Making Space: Hospitality, Presence, and Spiritual Direction
Hospitality in Scripture is fundamentally about making space: in our homes, around our tables, in our hearts, our schedules, and our communities. We see this again and again in the Bible. Abraham welcomes strangers with open hands and an open tent. Martha opens her home to Jesus. And Jesus Himself invites the weary and burdened to come and rest.
Hospitality, at its core, is not about impressing or performing. It is about presence.
When we have space, both inner and outer, we are actually more available to love. But when we are hurried, stressed, or overscheduled, we tend to miss the needs around us. Not because we don’t care, but because we are stretched too thin. Our attention is divided. Our energy is spent. Our hearts are crowded.
This is where margin matters.
Margin creates capacity. Capacity to notice, pause, respond, and be present.
Jesus modeled this way of living. He regularly stepped away to pray, to rest, to be alone with the Father. Those quiet spaces were not a retreat from love, but the very thing that made love possible. Because He made space, Jesus could move with compassion when the crowds showed up, when someone tugged at His robe, when a friend needed healing.
This is also the heart of spiritual direction.

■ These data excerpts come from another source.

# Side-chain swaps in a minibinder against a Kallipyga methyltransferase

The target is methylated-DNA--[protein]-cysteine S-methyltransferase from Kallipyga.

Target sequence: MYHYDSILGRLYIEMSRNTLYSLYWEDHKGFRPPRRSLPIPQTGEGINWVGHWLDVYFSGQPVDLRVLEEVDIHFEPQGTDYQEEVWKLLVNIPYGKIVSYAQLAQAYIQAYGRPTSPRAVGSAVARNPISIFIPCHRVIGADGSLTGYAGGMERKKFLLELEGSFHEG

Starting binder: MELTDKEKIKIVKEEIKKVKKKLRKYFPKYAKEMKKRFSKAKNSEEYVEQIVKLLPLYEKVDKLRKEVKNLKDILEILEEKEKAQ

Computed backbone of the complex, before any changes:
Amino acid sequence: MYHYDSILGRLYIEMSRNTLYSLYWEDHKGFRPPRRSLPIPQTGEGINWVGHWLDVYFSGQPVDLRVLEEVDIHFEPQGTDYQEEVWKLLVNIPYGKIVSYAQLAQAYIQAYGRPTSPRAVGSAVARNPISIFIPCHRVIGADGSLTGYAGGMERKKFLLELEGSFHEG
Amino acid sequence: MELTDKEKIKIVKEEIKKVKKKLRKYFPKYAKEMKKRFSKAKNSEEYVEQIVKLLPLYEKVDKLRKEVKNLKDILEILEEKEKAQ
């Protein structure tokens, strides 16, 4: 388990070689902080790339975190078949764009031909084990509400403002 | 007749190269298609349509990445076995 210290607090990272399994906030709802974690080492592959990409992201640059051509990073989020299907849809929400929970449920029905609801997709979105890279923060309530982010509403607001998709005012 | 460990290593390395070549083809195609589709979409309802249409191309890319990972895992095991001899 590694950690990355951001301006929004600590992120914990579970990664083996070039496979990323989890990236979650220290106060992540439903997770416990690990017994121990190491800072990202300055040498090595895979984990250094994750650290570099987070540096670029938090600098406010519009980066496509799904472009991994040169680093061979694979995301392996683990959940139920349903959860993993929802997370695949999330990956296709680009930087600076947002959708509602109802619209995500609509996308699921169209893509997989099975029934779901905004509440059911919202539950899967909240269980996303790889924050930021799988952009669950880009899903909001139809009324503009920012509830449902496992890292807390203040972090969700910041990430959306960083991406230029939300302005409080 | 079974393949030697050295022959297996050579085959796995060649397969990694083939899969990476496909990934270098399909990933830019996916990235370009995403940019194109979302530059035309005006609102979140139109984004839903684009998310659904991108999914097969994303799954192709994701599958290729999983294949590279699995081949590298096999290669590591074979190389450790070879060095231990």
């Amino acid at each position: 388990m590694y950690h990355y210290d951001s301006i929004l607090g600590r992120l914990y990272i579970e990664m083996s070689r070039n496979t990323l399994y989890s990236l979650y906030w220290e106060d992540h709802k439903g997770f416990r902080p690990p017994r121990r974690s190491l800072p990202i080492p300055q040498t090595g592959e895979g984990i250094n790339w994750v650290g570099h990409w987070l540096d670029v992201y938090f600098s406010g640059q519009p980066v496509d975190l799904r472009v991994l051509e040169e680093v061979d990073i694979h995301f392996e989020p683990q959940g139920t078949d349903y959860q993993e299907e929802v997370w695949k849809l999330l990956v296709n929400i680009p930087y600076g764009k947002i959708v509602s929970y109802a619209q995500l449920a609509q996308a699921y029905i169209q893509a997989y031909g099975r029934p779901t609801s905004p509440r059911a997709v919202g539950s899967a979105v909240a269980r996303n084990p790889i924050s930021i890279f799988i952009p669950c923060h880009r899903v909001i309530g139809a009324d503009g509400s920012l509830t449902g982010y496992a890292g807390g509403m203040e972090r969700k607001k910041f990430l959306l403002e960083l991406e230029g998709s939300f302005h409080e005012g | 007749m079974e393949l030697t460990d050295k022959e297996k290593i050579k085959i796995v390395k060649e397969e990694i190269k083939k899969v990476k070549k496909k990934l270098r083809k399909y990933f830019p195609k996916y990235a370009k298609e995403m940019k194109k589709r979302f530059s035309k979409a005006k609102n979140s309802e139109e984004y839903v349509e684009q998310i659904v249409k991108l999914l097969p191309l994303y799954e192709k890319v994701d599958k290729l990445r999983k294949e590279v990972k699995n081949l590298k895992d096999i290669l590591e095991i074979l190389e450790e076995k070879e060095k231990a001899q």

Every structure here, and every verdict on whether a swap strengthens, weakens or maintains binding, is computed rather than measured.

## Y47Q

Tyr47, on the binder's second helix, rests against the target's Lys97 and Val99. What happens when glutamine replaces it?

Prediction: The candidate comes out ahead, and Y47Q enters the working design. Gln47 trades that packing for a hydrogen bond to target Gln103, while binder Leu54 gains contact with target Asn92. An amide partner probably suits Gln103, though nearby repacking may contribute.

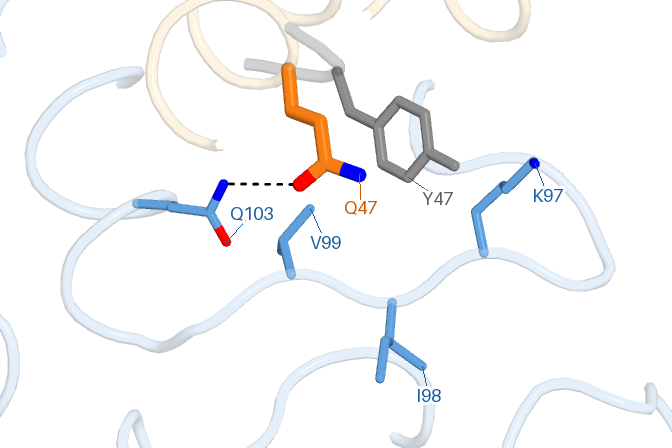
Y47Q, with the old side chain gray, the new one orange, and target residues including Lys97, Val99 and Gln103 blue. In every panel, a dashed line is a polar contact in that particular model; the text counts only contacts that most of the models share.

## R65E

Spiritual direction is not about fixing your life or adding more spiritual tasks to your to-do list. It is a practice of making space to notice where God is already present and at work, space to listen to your own life with gentleness, space to tend your relationship with God without hurry or pressure.
In spiritual direction, you are received just as you are. Your questions, longings, exhaustion, and hopes are all welcome. Together, we create a small pocket of holy space where your heart can stay soft, attentive, and open to love.
So making space is really an act of hospitality. Not in a productivity sense (You must clear your schedule so you can do more!) but in a deeply spiritual sense: I make space in my life so love has somewhere to land.
It’s not the only expression of hospitality, but it is a real and important one, especially in a world where so many of us are overwhelmed and overcommitted. And sometimes, making space is something we don’t have to do alone.
Making Space as Holy Hospitality
So often, when we talk about “hospitality,” we imagine setting a table, opening our homes, or planning something special. But lately I’ve been wondering if the deepest form of hospitality starts long before any of that, long before a meal is cooked or an invitation is sent.
Maybe the truest hospitality begins with making space.
Because the truth is: most of us are doing so many things we don’t actually need to be doing. We rush from one commitment to the next, carrying invisible to-do lists in our minds, tending tasks that no one asked us to carry. And without realizing it, we end up with lives so full that there’s no room left for God, for others, or even for our own souls.
But when we gently begin to release what is unnecessary something beautiful happens. We discover that making space is hospitality.
It is the quiet, intentional choice to create room for God to speak, room for rest to restore us, room for someone else’s need to enter our life without knocking everything over.
When we have margin, we can actually respond to others with joy instead of resentment. We can pause and listen instead of rushing past. We can notice the child who seems “off” today. We can bring a meal, offer a ride, pray with a friend, or sit with someone who is grieving. We can say “yes” at the moments when our “yes” might genuinely make a difference.
And maybe this is what Jesus meant when He said, “Come to Me… and I will give you rest.” His invitation is not to do more, but to open more space to receive His rest so we can extend it to others.
Making space is not laziness. It’s not quitting. It’s not neglect. Making space can be holy hospitality, an act of love that begins with making space for God in the heart and spills out into the world.
So as you move through this week, maybe wonder:
What is one small thing I can release?
Where might God be inviting me to make room?
How could this little bit of margin become a gift for someone else?
And when you do make space, trust that God will fill it with His presence and His purposes. Always.